Russian aggression might be a catalyst for furthering change

This is an opinion article by an external contributor. The views belong to the writer.
Russian aggression might be a catalyst for furthering change

We are living in an era of unprecedented challenges that must be faced simultaneously. The energy crisis caused by Russia’s brutal invasion of Ukraine cannot disrupt our efforts to combat climate change. Instead, it should mobilize us to take further action with greater determination.

Moving away from Russian energy commodities is a 4-in-1 opportunity, offering us: energy independence, stronger foundations of long-term economic growth, mitigating climate change and weakening the Russian authoritarian regime. Yet, it must be a collective responsibility. Europe should not bear the cost of combating climate change alone – it is the US, China and India’s responsibility, too. The biggest emitters should spend much more than they planned.

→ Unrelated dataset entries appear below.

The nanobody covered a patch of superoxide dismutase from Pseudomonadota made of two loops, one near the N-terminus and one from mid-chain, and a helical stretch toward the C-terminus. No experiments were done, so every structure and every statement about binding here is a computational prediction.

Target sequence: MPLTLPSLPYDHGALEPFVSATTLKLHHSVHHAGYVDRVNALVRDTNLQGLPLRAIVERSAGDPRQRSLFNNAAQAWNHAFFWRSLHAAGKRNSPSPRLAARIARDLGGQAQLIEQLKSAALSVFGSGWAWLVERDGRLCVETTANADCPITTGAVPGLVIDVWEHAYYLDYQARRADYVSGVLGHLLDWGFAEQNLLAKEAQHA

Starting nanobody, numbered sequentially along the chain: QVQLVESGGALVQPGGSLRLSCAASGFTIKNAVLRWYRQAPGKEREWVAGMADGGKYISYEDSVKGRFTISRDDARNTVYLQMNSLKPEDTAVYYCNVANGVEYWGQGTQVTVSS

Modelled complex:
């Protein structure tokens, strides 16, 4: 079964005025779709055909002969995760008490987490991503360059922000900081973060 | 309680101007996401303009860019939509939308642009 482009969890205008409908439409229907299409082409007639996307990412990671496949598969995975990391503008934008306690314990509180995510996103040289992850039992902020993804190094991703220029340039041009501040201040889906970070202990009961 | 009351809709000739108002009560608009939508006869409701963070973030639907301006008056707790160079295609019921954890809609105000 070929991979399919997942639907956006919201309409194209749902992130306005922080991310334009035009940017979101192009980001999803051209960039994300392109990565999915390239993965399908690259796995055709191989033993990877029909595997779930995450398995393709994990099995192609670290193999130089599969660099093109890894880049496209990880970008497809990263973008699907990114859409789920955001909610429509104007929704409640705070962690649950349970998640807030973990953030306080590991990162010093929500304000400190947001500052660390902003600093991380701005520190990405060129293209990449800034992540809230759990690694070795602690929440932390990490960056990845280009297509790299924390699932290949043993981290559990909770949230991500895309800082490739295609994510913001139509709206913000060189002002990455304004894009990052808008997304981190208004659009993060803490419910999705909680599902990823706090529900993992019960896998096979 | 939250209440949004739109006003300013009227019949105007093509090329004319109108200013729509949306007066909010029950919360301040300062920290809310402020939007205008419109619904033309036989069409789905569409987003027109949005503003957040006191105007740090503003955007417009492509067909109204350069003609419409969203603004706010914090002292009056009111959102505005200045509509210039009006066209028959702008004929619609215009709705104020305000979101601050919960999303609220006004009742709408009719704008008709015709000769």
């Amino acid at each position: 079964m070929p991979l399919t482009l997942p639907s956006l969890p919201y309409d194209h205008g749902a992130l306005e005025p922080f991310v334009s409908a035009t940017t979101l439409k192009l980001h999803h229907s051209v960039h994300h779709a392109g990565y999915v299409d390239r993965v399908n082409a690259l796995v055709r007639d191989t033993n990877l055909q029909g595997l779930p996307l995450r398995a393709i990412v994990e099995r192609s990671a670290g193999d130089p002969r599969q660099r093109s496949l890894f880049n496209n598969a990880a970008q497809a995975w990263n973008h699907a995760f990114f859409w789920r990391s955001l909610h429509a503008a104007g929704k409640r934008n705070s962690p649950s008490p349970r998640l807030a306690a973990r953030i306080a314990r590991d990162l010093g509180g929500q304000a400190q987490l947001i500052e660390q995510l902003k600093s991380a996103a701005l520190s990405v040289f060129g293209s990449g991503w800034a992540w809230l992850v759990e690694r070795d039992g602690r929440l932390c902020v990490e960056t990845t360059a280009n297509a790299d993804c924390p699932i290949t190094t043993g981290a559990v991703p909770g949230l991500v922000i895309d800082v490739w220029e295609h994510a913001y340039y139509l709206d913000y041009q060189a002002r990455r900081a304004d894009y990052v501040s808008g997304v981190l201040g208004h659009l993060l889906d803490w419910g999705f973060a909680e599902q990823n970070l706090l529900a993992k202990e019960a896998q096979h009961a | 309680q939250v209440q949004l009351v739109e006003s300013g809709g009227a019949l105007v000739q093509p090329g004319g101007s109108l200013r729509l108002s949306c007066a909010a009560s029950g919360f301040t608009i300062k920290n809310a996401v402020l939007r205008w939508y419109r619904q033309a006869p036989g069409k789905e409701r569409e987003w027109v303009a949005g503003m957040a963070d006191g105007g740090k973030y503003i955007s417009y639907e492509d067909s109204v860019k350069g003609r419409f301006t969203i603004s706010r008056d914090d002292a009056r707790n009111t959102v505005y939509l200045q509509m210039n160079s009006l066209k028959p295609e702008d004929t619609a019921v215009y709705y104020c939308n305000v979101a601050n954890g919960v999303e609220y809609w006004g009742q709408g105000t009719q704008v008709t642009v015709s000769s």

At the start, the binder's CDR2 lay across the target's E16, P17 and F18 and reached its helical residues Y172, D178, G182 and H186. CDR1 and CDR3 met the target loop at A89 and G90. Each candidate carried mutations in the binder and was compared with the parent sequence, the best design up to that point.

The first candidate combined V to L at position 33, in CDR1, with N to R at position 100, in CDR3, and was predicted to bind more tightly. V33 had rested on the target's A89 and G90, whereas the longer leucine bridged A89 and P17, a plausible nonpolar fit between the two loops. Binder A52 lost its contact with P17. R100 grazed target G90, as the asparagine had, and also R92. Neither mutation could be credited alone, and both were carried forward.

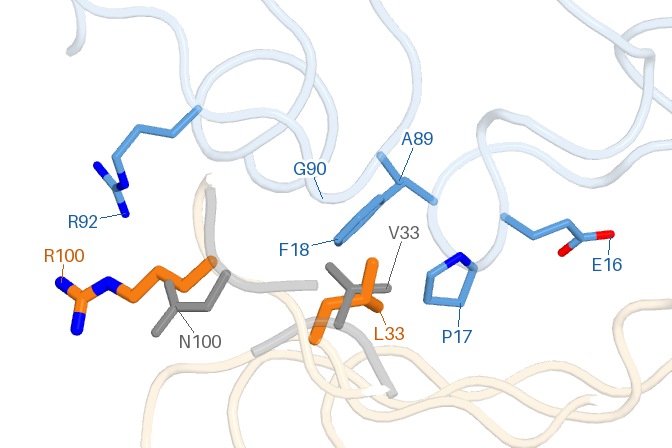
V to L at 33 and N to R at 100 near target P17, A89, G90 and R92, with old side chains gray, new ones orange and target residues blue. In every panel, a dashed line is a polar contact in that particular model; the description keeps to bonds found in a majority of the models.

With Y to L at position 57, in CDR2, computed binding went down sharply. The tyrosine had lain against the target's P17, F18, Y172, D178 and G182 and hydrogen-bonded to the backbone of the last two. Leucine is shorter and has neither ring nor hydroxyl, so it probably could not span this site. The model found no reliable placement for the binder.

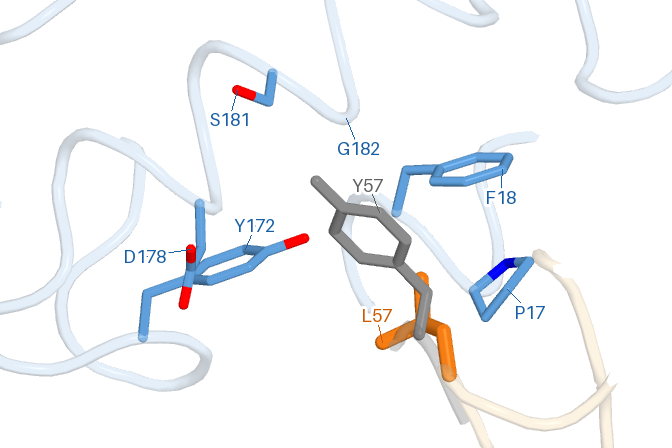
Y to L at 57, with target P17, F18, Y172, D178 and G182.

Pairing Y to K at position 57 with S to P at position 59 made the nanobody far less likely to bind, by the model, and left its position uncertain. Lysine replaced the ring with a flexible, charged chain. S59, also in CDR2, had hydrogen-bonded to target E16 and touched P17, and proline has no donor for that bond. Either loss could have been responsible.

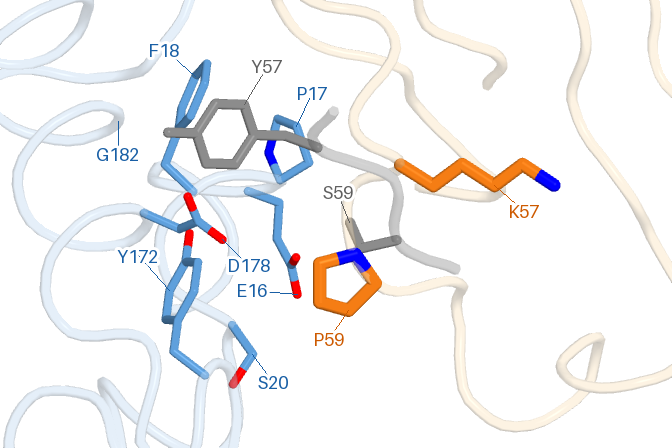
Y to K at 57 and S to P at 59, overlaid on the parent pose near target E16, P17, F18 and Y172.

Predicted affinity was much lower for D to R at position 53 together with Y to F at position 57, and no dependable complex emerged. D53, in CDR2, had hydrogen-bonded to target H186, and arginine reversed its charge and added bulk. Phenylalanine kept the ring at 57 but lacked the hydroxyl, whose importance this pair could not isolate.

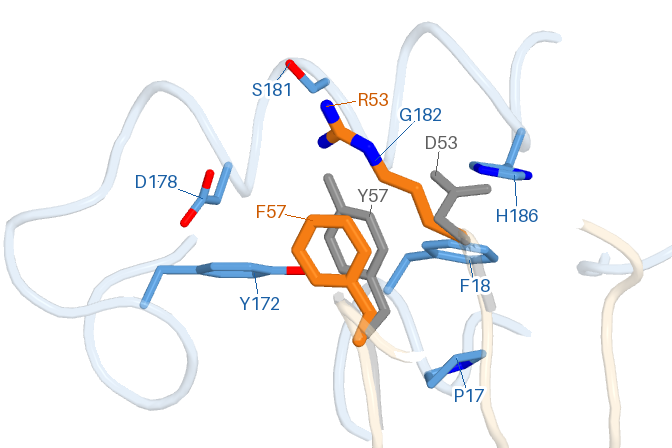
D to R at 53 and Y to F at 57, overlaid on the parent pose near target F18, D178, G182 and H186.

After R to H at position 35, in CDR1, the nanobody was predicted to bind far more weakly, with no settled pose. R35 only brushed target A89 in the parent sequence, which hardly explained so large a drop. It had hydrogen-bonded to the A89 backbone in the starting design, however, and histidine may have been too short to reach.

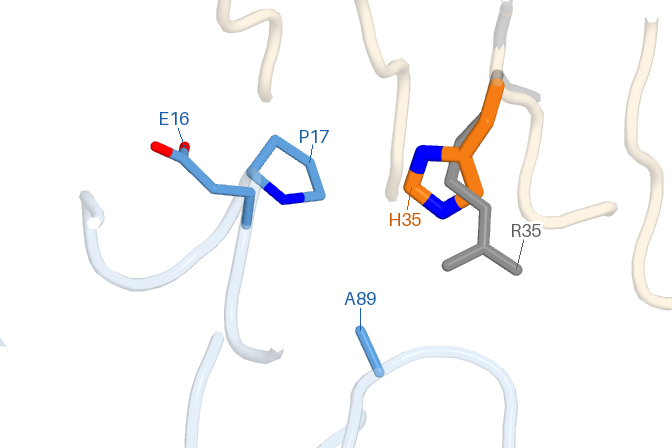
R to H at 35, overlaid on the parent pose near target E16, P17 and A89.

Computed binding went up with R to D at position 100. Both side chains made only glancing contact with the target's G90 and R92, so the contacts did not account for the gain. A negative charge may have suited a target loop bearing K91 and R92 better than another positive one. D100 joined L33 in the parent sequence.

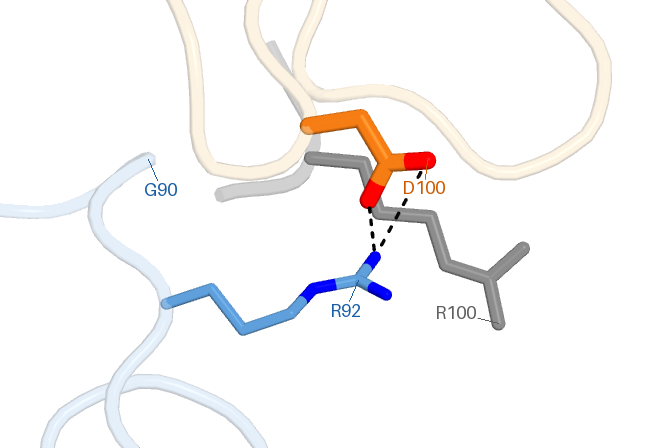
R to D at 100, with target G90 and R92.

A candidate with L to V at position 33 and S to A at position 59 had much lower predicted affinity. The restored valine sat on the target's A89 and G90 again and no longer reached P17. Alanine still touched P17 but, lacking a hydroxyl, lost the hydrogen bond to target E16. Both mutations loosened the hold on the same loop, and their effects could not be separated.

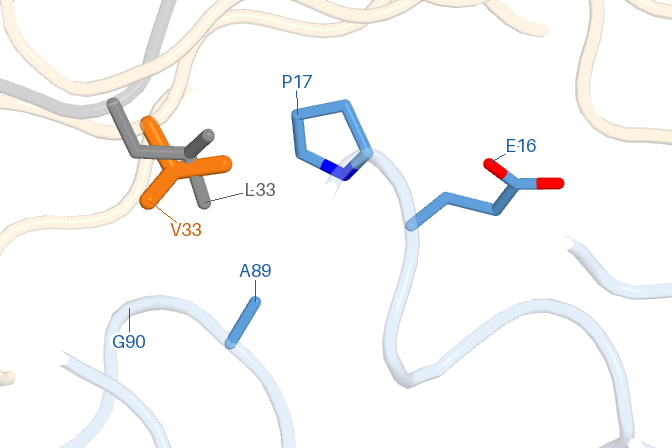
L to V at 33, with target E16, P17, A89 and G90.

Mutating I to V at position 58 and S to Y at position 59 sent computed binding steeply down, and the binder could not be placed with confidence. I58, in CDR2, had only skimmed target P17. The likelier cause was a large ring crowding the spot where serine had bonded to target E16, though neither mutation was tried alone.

The E7 countries (“Emitting 7” which are the economies that account for the most emissions in the world) account for almost 72% of global GDP and 66% of global emissions. To stay on course for the 1.5 °C target in accordance with the Paris Agreement, the E7 will need to spend USD 67 trillion by 2030, the equivalent of 7.6% of global GDP in 2019 and 10.6% of the E7’s GDP in 2019 per year.

While the EU needs to increase its financial effort in 2020-2030 to USD 7 trillion (4.5% of its 2019 GDP per year), Japan would need to invest 3.1 trillion USD (5.9% of GDP), the US nearly USD 13.5 trillion (6.3%), Brazil USD 1.4 trillion (7.2%), India USD 5.5 trillion (19.1%), China USD 31.6 trillion (22.1%), and Russia USD 4.5 trillion (26.7%).

But failure to reach the target will be even costlier: 11–13.9% of global GDP could be lost per year if the temperature rises by 2–2.6 °C and 18.1% if the temperature rise is 3.2 °C. Even if climate change is limited to the level stipulated in the Paris Agreement, global GDP growth will be 4.2% lower in 2050, compared to a world without climate change.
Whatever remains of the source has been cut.